Preliminary findings, she said, reveal that McIntire, who died at the surface of the Shoemaker complex in Marshall County, was attempting to use a jumper cable to move a ditch digger machine.
“The machine failed to coast through a gap in the trolley wire, and the victim dismounted to connect the jumper cable to the trolley wire to move the machine through the gap,” Fitzwater said.
“McIntire placed one end of the nip of the jumper cable on the energized trolley wire and then placed one end on the harp of the machine’s trolley pole. An eyewitness account indicated that when the victim placed the nip on the harp, the machine suddenly moved forward and ran over him.”
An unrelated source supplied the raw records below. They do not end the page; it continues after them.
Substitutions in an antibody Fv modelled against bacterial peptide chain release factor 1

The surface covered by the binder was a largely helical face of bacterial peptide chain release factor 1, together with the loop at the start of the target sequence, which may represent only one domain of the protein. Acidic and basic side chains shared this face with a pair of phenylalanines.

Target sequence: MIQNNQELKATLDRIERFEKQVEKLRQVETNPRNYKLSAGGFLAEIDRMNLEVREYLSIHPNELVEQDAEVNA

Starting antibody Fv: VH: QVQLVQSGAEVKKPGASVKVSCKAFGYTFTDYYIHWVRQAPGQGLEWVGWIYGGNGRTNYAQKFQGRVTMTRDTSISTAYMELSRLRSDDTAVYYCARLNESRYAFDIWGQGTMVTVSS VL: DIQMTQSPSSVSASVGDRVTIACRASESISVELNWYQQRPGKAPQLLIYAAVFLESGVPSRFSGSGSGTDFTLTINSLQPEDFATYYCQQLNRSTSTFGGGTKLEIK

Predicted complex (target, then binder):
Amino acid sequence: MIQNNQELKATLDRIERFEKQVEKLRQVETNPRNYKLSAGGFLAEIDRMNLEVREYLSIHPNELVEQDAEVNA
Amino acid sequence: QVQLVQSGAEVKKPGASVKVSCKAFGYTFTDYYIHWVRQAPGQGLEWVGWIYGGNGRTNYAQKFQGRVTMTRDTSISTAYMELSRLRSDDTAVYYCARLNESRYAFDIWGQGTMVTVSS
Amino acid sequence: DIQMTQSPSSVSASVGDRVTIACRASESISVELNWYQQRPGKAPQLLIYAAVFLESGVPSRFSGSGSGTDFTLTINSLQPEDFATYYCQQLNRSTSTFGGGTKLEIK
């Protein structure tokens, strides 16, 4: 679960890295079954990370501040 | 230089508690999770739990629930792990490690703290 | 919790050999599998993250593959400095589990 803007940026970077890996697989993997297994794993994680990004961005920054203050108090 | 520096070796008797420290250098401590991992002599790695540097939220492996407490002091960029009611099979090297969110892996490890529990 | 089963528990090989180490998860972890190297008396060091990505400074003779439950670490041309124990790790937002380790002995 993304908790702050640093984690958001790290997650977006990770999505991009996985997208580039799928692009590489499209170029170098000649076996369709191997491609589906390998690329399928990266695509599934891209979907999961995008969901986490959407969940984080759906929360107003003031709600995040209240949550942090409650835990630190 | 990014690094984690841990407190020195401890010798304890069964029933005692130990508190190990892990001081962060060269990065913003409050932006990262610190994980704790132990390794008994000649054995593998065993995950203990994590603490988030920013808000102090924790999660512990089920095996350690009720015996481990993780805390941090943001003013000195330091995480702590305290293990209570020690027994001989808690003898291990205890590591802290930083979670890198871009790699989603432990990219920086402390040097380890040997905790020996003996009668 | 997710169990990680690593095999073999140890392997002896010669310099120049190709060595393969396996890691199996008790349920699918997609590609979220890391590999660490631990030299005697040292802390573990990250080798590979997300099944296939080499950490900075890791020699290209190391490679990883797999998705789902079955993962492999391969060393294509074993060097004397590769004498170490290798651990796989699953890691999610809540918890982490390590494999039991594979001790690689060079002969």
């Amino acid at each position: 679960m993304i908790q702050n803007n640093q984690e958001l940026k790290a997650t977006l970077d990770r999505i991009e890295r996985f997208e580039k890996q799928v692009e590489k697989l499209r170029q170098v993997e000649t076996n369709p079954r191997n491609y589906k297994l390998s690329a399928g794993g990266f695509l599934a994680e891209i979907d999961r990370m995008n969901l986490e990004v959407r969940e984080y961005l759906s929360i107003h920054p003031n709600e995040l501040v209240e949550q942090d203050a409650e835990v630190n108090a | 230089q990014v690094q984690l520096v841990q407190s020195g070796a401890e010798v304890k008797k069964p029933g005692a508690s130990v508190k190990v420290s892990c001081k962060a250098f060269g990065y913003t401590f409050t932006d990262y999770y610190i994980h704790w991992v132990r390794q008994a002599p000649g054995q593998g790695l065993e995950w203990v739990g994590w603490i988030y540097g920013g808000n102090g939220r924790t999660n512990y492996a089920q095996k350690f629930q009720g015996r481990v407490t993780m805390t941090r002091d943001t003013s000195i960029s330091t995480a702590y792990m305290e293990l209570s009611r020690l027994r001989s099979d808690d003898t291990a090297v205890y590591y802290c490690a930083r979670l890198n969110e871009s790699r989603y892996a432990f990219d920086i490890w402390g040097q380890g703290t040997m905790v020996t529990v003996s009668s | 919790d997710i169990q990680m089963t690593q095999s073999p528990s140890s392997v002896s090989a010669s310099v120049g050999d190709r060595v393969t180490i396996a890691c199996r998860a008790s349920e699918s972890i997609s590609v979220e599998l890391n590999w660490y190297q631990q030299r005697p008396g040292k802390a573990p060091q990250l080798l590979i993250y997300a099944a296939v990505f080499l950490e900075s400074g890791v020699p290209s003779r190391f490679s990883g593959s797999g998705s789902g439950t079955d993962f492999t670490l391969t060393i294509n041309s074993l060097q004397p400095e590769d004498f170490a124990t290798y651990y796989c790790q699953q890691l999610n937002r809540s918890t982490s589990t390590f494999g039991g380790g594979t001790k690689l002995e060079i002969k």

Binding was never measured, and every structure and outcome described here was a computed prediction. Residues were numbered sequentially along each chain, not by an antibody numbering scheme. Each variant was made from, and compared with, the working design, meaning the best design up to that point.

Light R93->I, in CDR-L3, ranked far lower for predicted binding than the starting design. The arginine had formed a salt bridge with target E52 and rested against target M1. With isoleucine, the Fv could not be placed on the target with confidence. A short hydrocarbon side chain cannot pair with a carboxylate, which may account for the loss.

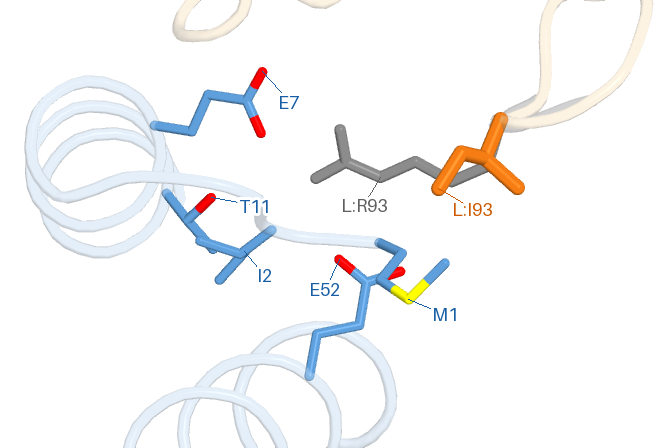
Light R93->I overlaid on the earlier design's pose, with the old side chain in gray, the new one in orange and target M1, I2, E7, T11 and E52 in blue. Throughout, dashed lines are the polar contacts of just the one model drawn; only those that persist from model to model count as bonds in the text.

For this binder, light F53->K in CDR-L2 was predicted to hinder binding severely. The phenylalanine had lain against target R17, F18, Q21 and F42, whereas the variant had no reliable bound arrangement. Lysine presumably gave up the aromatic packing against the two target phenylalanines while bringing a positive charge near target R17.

Operations at the mine have resumed and state and federal investigations into the incident are ongoing.
The fatality is the second at a Consol mine in 2011; the first occurred in February when the driver of a dozer at the nearby McElroy mine in West Virginia was trapped between his vehicle and a water truck.
McIntire’s death is also the seventh in West Virginia this year.
Shoemaker, a longwall mine which extracts from the prolific Pittsburgh coal seam, produced 3.9 million tons last year. A $US205 million upgrade to its facilities, which included a new overland and underground conveyor system, was also completed in 2010.